Division of Aquaculture and Seafood Upgrading. Portuguese Institute for the Sea and Atmosphere, I.P. (IPMA), Rua Alfredo Magalhães Ramalho, 6, 1495-006 Lisboa, Portugal; Interdisciplinary Centre of Marine and Environmental Research (CIIMAR), Universidade do Porto, Rua dos Bragas, 289, 4050-123 Porto, Portugal; MARE - Marine and Environmental Sciences Centre, Laboratório Marítimo da Guia, Faculdade de Ciências da Universidade de Lisboa, Av. Nossa Senhora do Cabo, 939, 2750-374 Cascais, Portugal.
Division of Aquaculture and Seafood Upgrading. Portuguese Institute for the Sea and Atmosphere, I.P. (IPMA), Rua Alfredo Magalhães Ramalho, 6, 1495-006 Lisboa, Portugal.
Sci Total Environ. 2017 May 15;586:551-558. doi: 10.1016/j.scitotenv.2017.02.016. Epub 2017 Feb 16.
The ecotoxicological effects of methylmercury (MeHg) exposure have been intensively described in literature. Yet, it is still unclear how marine biota will respond to the presence of MeHg under climate change, namely ocean warming.
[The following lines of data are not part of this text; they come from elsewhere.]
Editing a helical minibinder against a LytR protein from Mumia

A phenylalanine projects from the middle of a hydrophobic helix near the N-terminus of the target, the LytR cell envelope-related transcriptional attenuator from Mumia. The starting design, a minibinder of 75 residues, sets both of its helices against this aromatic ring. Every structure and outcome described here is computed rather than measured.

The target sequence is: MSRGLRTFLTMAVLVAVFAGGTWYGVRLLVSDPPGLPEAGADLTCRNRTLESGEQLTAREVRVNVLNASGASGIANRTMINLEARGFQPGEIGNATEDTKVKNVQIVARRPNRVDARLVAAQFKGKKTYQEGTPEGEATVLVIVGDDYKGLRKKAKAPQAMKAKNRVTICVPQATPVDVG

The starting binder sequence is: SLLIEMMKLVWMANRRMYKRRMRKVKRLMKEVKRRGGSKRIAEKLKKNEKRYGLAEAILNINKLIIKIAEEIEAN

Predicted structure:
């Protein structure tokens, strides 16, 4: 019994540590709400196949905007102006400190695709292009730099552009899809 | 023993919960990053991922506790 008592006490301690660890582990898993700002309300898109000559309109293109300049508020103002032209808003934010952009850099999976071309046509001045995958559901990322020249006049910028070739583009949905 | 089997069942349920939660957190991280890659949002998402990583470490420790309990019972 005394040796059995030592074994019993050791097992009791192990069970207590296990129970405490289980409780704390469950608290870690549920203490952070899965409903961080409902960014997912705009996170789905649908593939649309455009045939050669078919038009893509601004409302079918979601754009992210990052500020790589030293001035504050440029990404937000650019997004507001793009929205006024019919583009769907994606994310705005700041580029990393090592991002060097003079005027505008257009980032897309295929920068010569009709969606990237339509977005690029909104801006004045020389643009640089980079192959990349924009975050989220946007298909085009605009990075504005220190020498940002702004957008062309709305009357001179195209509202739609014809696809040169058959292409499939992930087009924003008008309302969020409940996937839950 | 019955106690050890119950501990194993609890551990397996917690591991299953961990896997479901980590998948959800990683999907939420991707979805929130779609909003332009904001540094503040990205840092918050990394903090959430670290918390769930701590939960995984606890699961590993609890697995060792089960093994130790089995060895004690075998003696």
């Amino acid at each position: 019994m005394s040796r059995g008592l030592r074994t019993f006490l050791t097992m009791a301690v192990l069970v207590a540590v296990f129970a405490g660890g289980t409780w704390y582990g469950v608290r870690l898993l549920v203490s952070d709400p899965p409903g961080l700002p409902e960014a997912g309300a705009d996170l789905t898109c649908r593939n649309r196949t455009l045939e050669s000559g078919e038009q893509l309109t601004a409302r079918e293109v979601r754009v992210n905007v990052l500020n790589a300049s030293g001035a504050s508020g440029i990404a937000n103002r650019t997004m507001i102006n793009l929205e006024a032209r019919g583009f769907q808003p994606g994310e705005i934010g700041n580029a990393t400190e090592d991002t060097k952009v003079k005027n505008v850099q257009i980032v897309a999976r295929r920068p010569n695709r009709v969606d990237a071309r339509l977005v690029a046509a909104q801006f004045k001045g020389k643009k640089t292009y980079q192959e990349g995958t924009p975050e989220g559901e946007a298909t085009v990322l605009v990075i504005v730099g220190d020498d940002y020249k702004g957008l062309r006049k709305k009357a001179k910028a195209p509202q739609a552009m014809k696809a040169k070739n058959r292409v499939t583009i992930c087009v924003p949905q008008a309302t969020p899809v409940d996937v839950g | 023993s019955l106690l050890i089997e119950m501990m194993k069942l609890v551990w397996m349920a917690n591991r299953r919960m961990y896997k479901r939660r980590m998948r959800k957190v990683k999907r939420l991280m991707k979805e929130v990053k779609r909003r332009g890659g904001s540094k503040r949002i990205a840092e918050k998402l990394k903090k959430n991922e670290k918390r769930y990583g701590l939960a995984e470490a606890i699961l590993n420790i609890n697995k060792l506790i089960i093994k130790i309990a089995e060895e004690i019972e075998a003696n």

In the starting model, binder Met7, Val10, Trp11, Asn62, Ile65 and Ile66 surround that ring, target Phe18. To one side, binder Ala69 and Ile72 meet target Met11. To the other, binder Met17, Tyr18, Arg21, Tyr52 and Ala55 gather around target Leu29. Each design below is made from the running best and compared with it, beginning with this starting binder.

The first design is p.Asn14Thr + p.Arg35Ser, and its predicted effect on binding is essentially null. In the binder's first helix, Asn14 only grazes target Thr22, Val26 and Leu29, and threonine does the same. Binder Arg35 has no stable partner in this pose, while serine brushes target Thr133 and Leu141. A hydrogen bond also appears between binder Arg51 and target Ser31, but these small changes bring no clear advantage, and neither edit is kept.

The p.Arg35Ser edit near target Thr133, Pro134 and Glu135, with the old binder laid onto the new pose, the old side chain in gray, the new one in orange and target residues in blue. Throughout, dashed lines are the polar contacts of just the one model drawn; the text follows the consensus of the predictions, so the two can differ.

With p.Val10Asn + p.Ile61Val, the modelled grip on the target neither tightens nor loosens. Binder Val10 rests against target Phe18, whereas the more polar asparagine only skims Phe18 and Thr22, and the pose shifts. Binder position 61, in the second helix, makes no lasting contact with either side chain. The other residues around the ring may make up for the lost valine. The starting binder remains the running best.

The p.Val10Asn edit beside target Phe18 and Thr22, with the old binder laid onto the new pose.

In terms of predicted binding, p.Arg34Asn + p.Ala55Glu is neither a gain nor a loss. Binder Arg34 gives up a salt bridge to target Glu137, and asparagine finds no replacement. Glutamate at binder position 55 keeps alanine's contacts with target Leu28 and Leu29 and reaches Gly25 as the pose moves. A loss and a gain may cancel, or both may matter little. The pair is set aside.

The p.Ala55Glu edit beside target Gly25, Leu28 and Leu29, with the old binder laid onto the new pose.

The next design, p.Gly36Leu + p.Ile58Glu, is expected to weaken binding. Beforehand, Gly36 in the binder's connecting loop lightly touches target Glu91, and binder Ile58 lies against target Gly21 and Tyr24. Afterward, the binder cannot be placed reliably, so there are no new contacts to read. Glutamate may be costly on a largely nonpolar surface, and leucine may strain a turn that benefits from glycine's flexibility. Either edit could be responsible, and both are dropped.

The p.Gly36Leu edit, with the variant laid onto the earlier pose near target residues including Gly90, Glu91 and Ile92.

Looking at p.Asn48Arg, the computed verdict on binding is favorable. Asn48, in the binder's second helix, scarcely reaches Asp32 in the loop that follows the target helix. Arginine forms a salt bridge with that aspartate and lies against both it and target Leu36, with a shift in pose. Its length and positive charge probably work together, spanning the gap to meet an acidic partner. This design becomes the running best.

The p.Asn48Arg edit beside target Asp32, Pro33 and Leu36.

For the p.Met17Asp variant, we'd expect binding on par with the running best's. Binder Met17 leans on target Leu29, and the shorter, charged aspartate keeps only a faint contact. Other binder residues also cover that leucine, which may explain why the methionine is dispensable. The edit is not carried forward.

The present study aimed to investigate, for the first time, fish condition [Fulton's K index (K), hepatosomatic index (HIS) and brain-to-body mass ratio (BB-ratio)] and several stress-related responses in an ecologically and commercially important fish species (Dicentrachus labrax) exposed for 28days to dietary MeHg (8.0mg kg-1 dw) and temperature increase (+4°C). Results showed significant impairments on fish condition, i.e. up to 34% decrease on K, >100% increase on HIS and 44% decrease on BB-ratio, compared to control conditions. Significant changes on tissue biochemical responses were observed in fish exposed to both stressors, acting alone or combined, evidencing the relevance of assessing possible interactions between different environmental stressors in ecotoxicological studies. For instance, muscle showed to be the least affected tissue, only revealing significant alterations in GST activity of MeHg-enriched fish. On the other hand, liver exhibited a significant induction of GST (>100%) and CAT (up to 74%) in MeHg-enriched fish, regardless of temperature exposure, as well as decreased SOD activity (19%) and increased HSP70/HSC70 content (87%) in fish exposed to warming alone. Brain showed to be affected by temperature (69% of GST inhibition and >100% of increased CAT activity), MeHg (>100% of increased CAT activity, 47% of SOD inhibition and 55% of AChE inhibition), as well as by the combination of both (GST, SOD and AChE inhibition, 17%, 48% and 53%, respectively). Hence, our data provides evidences that the toxicological aspects of MeHg ca be potentiated by warmer temperatures, thus, evidencing the need for further research combining contaminants exposure and climate change effects, to better forecast ecological impacts in the ocean of tomorrow.
甲基汞(MeHg)暴露的生态毒理学效应在文献中已有详细描述。然而,海洋生物在气候变化(即海洋变暖)下对 MeHg 的存在将如何做出反应仍不清楚。本研究首次旨在调查(即,鱼类状况[富尔顿的 K 指数(K)、肝体比(HIS)和脑体比(BB-比)]和几种与应激相关的反应),在暴露于饮食甲基汞(8.0mg kg-1 dw)和温度升高(+4°C)的 28 天后,在一种生态和商业上都很重要的鱼类(条纹鲈)中。结果表明,与对照条件相比,鱼类的状况有显著受损,K 下降高达 34%,HIS 增加超过 100%,BB-比下降 44%。单独或联合暴露于两种应激源的鱼类组织生化反应发生显著变化,这表明在生态毒理学研究中评估不同环境应激源之间可能相互作用的相关性非常重要。例如,肌肉是受影响最小的组织,仅在富含 MeHg 的鱼类中发现 GST 活性有显著改变。另一方面,肝脏在富含 MeHg 的鱼类中表现出 GST(增加超过 100%)和 CAT(高达 74%)的显著诱导,无论是否暴露于温度,以及 SOD 活性降低(19%)和 HSP70/HSC70 含量增加(87%),仅在单独暴露于升温的鱼类中。大脑受到温度(GST 抑制 69%,CAT 活性增加超过 100%)、MeHg(CAT 活性增加超过 100%,SOD 抑制 47%,AChE 抑制 55%)以及两者的组合(GST、SOD 和 AChE 抑制,分别为 17%、48%和 53%)的影响。因此,我们的数据提供了证据表明,MeHg 的毒理学方面可能会因变暖而加剧,从而表明需要进一步研究结合污染物暴露和气候变化影响,以更好地预测未来海洋的生态影响。